Tax deductions are available for the depreciation of equipment costing over $300, the repair and maintenance costs of work-related equipment and leasing costs of equipment used in your job or for interest on loans taken out to purchase work related equipment.

Claim Work-Related Car Expenses

Australian workers who are required to use their personal car for employment related reasons besides driving to and from work, are generally able to claim fuel and maintenance costs as a tax deduction.
The method for calculating the deduction can be done in two different ways. The first method is to use a 12-week logbook. This logbook generates numbers that can be re-used for five years. The second method is for the worker to use the cents per kilometre method.
The Australian Tax Office (ATO) defines work-related kilometres as “kilometres travelled in your car while you are earning your income”. To be eligible for this deduction you must be the owner of the car and your travel must be part of your working day.
Examples of travel that is part of your working day includes; driving between different offices, driving from one job site to the next or trips to the post office or to the bank (this excludes stop-offs on the way home from work).
You are unable to claim trips between work and home unless you are carrying heavy equipment for work, or transporting heavy tools which are required for you to do your job.

Travel expenses

Hospitality workers might be entitled to tax deductions if they travel to conferences or trade fairs, or if they are required to travel for training as part of their job.
Some of the common tax deductions include payments spent on; taxis, trains and bus fares, flights, tolls, car hire, overnight accommodation and meals they are purchased when you are staying overnight.
Your employer may give you an allowance to cover the costs of your work-related travel that you do within Australia. This will be included as income on your Payment Summary at the end of each financial year and you should include this in your tax return. If this is the case, you don’t need to substantiate your expenses as long as the amount you claim is deemed a reasonable amount by the Australian Tax Office (ATO).

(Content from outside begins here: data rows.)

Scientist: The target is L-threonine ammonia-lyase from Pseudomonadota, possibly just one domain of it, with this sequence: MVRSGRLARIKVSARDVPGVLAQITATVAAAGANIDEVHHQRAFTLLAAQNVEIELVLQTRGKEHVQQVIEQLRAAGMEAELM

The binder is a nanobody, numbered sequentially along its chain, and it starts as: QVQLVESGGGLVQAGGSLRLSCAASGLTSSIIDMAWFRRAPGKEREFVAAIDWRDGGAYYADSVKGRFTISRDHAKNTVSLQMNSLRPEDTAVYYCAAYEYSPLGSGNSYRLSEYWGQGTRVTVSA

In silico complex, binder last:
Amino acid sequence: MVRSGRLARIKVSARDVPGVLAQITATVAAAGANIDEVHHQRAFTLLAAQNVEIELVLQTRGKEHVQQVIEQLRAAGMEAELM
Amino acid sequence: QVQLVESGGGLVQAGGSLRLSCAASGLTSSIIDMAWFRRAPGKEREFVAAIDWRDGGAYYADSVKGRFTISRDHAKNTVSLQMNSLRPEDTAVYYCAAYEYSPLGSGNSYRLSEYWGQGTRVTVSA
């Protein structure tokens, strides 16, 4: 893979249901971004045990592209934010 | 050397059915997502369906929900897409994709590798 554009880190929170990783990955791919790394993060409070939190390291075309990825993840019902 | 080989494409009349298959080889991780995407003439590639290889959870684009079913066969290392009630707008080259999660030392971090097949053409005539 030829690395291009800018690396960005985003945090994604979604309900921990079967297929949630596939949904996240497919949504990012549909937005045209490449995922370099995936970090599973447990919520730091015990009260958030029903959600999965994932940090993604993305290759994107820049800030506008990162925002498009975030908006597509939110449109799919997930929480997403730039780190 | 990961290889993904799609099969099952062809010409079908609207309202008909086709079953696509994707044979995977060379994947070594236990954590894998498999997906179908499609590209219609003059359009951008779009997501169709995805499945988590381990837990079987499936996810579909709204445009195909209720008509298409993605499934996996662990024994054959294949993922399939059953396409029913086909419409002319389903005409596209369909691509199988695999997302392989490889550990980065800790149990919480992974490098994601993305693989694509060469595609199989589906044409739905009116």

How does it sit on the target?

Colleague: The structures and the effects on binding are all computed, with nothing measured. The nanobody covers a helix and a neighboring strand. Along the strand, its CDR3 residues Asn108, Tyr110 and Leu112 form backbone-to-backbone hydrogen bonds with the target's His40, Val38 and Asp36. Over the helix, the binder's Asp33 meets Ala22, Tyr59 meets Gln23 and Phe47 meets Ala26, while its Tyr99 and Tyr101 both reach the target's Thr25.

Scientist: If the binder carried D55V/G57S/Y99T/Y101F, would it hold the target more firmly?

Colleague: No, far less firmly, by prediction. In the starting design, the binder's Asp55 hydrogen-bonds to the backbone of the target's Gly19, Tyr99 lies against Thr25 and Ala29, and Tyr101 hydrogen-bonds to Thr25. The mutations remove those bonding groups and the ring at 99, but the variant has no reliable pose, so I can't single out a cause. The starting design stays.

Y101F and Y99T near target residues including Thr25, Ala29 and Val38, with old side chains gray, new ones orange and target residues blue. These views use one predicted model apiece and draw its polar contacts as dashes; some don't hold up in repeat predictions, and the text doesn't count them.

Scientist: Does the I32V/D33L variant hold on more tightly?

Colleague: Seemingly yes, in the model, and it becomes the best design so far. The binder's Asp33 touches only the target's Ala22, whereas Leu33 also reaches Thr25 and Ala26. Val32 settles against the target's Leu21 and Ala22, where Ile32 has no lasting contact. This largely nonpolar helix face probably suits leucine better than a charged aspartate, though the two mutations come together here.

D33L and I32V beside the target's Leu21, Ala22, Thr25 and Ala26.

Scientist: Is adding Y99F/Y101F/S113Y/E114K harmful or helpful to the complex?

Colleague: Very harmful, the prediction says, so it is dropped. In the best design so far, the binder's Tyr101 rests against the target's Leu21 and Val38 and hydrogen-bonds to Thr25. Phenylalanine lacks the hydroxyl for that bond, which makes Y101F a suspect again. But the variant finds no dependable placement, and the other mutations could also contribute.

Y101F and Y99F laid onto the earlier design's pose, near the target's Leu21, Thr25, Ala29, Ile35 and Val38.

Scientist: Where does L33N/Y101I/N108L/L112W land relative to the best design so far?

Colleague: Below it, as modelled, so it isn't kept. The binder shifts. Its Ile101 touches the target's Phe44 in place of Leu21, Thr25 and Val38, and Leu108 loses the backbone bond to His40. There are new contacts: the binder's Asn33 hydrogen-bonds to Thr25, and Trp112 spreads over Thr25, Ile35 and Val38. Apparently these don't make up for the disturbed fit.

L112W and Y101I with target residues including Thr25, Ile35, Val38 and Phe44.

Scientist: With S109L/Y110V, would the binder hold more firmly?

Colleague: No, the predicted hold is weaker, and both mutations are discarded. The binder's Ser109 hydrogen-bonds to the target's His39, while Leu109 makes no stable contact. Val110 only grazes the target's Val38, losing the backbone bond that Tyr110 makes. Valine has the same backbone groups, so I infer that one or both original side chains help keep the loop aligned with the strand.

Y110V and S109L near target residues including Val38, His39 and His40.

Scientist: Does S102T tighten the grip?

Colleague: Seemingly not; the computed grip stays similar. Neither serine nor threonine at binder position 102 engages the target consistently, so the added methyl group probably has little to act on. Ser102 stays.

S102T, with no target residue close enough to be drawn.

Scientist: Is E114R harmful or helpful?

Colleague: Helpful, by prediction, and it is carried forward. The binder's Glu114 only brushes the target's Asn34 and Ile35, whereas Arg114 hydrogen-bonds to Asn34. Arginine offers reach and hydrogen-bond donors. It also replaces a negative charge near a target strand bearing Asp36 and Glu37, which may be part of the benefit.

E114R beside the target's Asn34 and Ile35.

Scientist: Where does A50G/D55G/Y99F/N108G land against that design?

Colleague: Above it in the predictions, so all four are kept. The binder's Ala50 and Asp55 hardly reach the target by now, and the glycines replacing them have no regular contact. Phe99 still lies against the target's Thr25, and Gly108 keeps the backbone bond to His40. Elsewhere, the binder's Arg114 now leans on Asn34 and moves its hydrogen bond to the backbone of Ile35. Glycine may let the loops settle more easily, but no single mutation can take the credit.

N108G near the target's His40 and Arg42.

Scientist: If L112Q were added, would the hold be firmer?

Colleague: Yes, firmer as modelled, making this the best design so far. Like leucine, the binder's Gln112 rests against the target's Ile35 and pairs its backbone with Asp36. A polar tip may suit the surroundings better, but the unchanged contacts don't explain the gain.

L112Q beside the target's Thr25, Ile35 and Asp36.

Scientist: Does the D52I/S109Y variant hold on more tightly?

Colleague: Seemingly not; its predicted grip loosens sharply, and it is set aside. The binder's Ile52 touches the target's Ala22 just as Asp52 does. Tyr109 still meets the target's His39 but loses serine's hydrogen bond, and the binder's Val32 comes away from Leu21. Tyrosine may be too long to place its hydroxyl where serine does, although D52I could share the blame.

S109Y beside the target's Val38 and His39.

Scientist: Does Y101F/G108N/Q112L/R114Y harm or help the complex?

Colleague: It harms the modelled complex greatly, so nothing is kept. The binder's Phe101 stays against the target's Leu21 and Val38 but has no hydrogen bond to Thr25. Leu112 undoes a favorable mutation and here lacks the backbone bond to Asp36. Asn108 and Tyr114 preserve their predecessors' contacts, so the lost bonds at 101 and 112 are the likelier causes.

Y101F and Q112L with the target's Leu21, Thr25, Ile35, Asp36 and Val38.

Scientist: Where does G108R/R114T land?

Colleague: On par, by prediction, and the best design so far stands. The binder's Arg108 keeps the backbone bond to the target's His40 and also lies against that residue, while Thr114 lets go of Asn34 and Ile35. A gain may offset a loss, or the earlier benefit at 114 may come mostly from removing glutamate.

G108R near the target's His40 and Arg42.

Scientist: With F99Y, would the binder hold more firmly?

Home office running expenses

If you need to work from home for part of the time you may be able to claim: The cost of using a designated home office space for example; power costs for heating, lighting and cooling.
Home office equipment, such as computers, scanners or printers which cost $300 or less.
You might be able to claim a decline in value of plant and equipment such as; computers, printers, scanners costing more than $300)
The decline in value of furniture and furnishings such as; chairs, curtains or blinds, floor coverings, light fittings. The cost of repairs to furniture and furnishing used for your work and various cleaning costs.
You claim home office running expenses in one of two ways:
1. “The amount of actual expense incurred through an established pattern of use.” – In other words, keep a diary and records of all expenses and the time and days you're used the office space.
2. Or at a flat rate of 45 cents per hour

Self-education expenses

These expenses can include; tuition or tuition fees and equipment purchased for the study (test books or software, travel costs, associated phone and internet fees or accommodation and meals if you are away from home overnight.
You are unable to claim self-education expenses if your goal is to get a different job or money from a new income-earning activity.

Miscellaneous hospitality tax deductions

There are a number of other tax deduction fees that people often miss out on such as; tax agent fees for preparing your prior year’s tax return, work related phone calls and the work percentage of phone expenses, cost to renew a gaming license and some other work-related licenses and certificates. Also journals and publications relating to your position, the renewal of union and professional association fees, work bags, income protection insurance, charity donations when donating to registered charities and sunglasses and sunscreen if you are required to work in open air functions.